Records provided =>

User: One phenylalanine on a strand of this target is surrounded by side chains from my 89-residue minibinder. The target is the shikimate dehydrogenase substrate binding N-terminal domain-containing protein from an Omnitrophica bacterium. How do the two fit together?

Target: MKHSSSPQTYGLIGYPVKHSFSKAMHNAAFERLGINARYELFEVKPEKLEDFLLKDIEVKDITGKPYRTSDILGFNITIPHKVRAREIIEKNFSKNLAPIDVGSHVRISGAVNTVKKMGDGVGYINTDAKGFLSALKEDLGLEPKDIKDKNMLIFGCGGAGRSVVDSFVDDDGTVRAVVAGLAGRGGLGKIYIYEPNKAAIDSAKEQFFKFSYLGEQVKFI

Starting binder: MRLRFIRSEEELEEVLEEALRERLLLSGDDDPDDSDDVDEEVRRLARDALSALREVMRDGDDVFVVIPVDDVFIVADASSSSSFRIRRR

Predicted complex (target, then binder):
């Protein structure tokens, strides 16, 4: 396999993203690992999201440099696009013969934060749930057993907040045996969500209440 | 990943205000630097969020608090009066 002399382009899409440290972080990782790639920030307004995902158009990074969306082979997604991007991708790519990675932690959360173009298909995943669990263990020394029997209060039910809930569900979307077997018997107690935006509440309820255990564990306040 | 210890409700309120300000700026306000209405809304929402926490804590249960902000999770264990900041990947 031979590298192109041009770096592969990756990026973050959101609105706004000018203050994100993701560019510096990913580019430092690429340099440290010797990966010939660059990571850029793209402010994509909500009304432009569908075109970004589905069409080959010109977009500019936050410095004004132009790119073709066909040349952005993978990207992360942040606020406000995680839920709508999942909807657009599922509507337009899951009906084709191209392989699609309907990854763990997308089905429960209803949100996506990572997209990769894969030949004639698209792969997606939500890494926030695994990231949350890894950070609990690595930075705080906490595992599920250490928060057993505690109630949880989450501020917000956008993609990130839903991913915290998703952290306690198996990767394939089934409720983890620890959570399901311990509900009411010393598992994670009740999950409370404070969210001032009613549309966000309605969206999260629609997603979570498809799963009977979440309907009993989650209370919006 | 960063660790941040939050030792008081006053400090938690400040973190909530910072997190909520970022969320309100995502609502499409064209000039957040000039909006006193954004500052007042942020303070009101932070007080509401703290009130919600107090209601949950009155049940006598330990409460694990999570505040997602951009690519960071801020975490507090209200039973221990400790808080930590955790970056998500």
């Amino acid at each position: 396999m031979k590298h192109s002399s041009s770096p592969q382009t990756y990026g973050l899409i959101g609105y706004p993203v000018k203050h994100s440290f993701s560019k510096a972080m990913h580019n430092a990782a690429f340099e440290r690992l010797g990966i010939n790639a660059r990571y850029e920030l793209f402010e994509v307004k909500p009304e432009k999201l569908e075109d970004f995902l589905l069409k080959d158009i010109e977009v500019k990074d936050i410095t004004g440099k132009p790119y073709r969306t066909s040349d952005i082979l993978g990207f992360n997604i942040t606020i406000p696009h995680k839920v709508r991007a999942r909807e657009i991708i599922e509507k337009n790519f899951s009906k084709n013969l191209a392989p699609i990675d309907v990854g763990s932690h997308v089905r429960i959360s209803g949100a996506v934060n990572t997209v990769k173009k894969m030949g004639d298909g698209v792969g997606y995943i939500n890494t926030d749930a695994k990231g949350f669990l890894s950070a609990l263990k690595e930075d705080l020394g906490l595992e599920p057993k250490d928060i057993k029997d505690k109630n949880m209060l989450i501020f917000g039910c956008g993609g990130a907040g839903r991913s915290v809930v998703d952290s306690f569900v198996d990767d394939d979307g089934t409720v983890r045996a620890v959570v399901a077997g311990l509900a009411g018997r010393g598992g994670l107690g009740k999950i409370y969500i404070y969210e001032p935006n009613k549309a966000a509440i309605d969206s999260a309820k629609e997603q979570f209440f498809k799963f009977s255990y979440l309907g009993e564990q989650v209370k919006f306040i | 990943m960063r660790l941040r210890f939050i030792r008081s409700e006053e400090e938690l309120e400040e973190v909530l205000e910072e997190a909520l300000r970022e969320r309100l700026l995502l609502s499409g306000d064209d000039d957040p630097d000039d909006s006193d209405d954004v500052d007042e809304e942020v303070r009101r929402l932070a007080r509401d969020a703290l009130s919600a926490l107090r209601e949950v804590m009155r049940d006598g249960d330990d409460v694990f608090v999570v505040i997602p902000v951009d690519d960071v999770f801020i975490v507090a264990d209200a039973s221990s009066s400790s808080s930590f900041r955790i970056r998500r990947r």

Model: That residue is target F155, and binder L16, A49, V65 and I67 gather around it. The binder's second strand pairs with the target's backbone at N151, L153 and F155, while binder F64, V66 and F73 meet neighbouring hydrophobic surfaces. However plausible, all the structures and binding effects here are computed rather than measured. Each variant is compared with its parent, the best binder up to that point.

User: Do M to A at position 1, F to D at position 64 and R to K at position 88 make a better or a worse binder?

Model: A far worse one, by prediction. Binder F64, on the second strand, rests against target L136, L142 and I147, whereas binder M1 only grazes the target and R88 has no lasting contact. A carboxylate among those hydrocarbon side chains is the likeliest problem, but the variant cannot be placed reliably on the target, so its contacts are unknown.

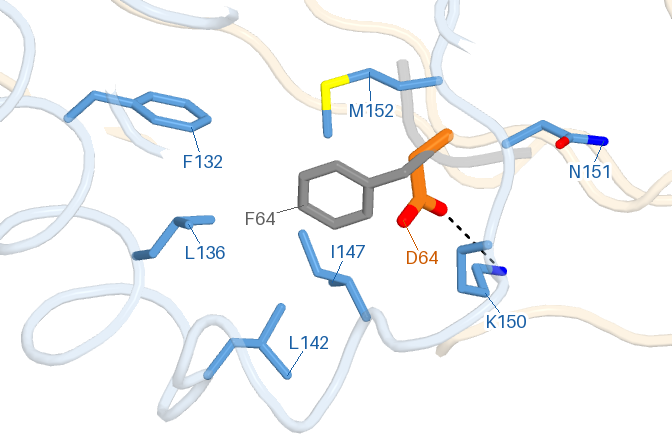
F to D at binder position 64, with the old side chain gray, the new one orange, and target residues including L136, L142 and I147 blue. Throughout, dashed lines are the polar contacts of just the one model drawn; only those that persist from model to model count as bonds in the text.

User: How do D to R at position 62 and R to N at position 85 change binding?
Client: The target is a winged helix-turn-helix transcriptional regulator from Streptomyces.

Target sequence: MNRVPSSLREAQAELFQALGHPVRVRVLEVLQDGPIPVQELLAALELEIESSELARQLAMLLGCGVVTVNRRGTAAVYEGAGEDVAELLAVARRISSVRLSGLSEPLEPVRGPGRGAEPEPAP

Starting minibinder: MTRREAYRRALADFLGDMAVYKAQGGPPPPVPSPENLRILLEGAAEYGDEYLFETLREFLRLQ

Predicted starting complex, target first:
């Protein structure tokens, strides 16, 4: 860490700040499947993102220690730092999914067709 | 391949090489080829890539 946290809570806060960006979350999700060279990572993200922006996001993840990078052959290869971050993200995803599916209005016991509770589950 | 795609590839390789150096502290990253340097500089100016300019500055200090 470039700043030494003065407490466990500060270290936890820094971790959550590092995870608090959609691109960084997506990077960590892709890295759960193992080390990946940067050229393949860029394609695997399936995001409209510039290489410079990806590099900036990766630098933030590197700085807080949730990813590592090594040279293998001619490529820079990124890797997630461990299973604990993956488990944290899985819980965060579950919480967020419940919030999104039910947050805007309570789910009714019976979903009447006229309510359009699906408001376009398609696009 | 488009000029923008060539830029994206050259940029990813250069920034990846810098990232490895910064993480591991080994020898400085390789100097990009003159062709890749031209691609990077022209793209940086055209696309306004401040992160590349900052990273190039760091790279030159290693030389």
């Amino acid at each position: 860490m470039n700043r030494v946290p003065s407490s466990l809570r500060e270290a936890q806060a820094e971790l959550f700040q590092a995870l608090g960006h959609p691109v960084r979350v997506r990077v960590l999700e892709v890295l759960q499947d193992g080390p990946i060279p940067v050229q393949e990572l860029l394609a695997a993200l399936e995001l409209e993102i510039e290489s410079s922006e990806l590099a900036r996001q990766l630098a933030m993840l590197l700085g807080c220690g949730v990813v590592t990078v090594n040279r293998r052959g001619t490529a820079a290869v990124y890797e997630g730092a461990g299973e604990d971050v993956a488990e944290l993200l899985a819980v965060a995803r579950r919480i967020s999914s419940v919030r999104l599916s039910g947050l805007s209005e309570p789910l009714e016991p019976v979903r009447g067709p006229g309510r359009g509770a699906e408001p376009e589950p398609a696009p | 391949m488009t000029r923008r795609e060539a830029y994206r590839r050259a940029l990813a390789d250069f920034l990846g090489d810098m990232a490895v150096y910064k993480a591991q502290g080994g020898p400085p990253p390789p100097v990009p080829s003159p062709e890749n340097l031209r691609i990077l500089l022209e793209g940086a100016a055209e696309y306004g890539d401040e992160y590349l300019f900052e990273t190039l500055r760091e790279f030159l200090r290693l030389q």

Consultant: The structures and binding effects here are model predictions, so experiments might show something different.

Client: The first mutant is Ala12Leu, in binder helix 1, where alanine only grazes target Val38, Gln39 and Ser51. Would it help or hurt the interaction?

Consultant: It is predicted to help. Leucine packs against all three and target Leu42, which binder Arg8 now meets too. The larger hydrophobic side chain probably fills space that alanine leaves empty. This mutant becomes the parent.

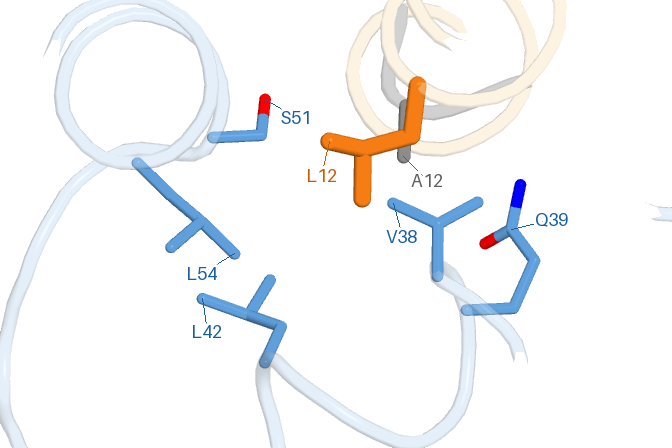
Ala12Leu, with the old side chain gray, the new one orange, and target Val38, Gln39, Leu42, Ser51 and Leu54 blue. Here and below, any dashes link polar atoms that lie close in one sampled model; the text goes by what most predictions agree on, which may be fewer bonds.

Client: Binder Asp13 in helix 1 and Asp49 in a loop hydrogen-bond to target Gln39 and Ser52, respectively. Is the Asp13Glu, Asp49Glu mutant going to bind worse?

Exercise =>
Only lines of the material that contain the word "gray" belong in the answer; copy each one.

Task solution =>
F to D at binder position 64, with the old side chain gray, the new one orange, and target residues including L136, L142 and I147 blue. Throughout, dashed lines are the polar contacts of just the one model drawn; only those that persist from model to model count as bonds in the text.
Ala12Leu, with the old side chain gray, the new one orange, and target Val38, Gln39, Leu42, Ser51 and Leu54 blue. Here and below, any dashes link polar atoms that lie close in one sampled model; the text goes by what most predictions agree on, which may be fewer bonds.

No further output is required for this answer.